++++ MATERIAL PROVIDED ++++

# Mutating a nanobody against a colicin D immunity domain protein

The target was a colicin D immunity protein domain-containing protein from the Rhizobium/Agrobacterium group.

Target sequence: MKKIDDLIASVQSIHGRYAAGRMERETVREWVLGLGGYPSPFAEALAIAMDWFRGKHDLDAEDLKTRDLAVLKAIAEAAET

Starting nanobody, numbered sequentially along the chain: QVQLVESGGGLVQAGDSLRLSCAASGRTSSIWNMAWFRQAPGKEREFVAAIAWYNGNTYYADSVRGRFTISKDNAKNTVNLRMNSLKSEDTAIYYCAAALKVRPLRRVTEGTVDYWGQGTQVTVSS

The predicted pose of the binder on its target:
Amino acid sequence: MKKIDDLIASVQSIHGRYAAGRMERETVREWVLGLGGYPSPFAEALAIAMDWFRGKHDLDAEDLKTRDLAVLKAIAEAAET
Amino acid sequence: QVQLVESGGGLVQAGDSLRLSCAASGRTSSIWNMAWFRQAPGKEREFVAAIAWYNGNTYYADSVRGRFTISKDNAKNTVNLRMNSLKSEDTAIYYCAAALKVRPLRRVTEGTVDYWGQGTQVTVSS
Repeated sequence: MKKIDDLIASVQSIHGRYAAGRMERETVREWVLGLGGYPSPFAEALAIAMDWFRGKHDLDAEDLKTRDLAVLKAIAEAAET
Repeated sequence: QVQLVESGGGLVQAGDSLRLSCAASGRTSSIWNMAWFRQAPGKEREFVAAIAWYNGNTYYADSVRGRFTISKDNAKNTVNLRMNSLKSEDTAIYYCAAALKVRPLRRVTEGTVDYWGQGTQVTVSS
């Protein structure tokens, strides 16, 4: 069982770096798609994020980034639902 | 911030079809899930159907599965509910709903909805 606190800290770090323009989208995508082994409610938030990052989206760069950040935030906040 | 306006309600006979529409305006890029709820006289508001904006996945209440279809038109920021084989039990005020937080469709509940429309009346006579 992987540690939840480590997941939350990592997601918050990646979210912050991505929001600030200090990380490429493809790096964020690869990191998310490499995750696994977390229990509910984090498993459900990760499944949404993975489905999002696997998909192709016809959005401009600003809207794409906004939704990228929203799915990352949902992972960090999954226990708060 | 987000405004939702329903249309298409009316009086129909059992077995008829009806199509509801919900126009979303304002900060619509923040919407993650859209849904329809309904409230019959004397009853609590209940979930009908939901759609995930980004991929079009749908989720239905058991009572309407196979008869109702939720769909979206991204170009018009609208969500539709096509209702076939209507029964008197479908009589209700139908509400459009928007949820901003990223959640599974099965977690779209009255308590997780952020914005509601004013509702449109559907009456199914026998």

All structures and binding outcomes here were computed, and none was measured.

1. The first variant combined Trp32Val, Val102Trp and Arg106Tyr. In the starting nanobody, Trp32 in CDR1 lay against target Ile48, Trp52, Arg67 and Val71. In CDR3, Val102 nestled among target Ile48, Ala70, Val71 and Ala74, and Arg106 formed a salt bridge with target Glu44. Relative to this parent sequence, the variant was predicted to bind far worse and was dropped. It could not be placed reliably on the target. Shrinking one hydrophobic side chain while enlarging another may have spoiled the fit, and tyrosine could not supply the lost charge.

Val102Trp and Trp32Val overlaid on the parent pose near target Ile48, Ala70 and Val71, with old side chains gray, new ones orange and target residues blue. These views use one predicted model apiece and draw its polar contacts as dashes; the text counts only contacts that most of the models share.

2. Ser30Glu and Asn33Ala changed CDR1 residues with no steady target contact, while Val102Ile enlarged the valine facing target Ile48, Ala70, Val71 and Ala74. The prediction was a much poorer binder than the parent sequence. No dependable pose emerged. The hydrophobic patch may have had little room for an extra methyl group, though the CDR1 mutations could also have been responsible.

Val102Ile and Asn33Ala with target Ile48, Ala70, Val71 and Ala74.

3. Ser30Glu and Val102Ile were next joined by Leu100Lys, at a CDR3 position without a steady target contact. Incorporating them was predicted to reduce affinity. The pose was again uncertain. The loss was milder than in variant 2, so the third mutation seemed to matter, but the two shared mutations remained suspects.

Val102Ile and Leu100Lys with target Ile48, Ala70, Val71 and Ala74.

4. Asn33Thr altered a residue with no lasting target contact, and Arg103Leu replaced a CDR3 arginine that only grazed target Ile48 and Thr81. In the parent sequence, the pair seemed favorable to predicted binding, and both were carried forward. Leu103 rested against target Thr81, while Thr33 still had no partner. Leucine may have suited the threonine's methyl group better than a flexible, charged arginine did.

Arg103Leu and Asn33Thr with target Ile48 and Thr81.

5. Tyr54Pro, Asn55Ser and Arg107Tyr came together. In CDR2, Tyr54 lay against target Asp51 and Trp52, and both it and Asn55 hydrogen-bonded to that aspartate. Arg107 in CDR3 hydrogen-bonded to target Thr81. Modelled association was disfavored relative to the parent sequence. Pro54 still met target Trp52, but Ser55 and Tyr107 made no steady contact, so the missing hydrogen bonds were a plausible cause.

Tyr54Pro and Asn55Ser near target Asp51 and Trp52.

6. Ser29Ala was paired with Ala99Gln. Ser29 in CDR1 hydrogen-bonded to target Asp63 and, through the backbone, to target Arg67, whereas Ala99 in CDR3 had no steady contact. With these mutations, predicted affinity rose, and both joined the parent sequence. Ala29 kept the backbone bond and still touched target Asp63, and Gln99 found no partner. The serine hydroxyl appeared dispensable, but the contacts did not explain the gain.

++++

### YOUR OBJECTIVE
From the records above, copy each line in which the string "acid" occurs.

### WRITTEN RESPONSE
Amino acid sequence: MKKIDDLIASVQSIHGRYAAGRMERETVREWVLGLGGYPSPFAEALAIAMDWFRGKHDLDAEDLKTRDLAVLKAIAEAAET
Amino acid sequence: QVQLVESGGGLVQAGDSLRLSCAASGRTSSIWNMAWFRQAPGKEREFVAAIAWYNGNTYYADSVRGRFTISKDNAKNTVNLRMNSLKSEDTAIYYCAAALKVRPLRRVTEGTVDYWGQGTQVTVSS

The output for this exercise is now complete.